In the presence of oxygen (O(2)) the model bacterium Escherichia coli is able to conserve energy by aerobic respiration. Two major terminal oxidases are involved in this process - Cyo has a relatively low affinity for O(2) but is able to pump protons and hence is energetically efficient; Cyd has a high affinity for O(2) but does not pump protons. When E. coli encounters environments with different O(2) availabilities, the expression of the genes encoding the alternative terminal oxidases, the cydAB and cyoABCDE operons, are regulated by two O(2)-responsive transcription factors, ArcA (an indirect O(2) sensor) and FNR (a direct O(2) sensor).
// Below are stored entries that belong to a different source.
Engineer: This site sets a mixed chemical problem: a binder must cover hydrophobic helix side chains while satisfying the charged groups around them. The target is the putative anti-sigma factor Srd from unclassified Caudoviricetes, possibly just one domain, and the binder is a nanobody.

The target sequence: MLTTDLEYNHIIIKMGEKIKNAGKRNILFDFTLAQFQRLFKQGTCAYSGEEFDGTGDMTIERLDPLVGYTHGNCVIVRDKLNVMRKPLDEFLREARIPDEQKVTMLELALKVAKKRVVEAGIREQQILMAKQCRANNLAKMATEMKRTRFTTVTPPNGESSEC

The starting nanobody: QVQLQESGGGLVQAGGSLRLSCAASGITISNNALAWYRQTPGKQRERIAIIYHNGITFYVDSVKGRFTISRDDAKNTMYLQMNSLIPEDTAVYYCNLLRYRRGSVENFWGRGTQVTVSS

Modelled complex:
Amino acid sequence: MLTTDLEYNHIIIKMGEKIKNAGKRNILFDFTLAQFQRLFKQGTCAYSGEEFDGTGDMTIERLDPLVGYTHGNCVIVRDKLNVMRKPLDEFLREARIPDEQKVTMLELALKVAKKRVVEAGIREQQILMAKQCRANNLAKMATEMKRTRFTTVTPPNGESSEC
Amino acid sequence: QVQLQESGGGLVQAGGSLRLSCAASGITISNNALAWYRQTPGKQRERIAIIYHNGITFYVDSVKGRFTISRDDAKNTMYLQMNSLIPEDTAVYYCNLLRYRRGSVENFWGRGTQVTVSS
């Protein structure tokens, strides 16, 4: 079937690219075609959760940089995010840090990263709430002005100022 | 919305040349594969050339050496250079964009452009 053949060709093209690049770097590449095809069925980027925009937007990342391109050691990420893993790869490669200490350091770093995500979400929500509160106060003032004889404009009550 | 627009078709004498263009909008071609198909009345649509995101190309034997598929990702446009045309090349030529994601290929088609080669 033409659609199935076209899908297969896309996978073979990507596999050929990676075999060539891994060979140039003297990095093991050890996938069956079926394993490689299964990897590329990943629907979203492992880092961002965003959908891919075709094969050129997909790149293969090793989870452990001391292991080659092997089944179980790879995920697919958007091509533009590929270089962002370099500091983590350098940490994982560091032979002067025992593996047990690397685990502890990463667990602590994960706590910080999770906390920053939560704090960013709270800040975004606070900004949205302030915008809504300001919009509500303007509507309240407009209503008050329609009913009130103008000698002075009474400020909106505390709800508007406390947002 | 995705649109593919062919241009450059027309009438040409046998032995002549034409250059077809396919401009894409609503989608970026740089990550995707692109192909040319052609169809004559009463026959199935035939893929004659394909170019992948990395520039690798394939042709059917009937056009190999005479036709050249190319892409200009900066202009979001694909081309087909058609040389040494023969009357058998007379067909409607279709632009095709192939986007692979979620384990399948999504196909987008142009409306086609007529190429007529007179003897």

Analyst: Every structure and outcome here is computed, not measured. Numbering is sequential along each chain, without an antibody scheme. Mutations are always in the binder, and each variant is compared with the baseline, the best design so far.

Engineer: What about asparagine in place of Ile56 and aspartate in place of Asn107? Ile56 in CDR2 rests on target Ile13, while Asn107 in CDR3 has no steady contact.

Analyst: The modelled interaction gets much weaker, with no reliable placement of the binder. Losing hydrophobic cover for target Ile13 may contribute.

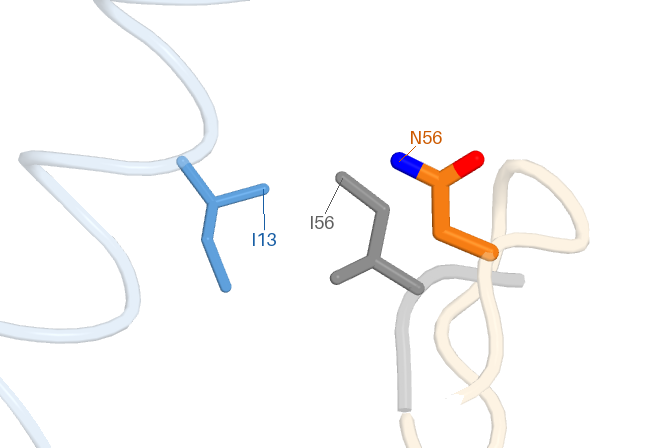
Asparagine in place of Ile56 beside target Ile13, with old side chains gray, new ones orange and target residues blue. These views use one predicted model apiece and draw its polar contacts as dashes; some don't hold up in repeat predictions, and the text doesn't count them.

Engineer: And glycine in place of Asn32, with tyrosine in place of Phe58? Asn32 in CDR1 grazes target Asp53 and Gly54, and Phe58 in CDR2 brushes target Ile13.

It has been suggested that O(2)-consumption by the terminal oxidases located at the cytoplasmic membrane significantly affects the activities of ArcA and FNR in the bacterial nucleoid. In this study, an agent-based modeling approach has been taken to spatially simulate the uptake and consumption of O(2) by E. coli and the consequent modulation of ArcA and FNR activities based on experimental data obtained from highly controlled chemostat cultures. The molecules of O(2), transcription factors and terminal oxidases are treated as individual agents and their behaviors and interactions are imitated in a simulated 3-D E. coli cell. The model implies that there are two barriers that dampen the response of FNR to O(2), i.e. consumption of O(2) at the membrane by the terminal oxidases and reaction of O(2) with cytoplasmic FNR. Analysis of FNR variants suggested that the monomer-dimer transition is the key step in FNR-mediated repression of gene expression.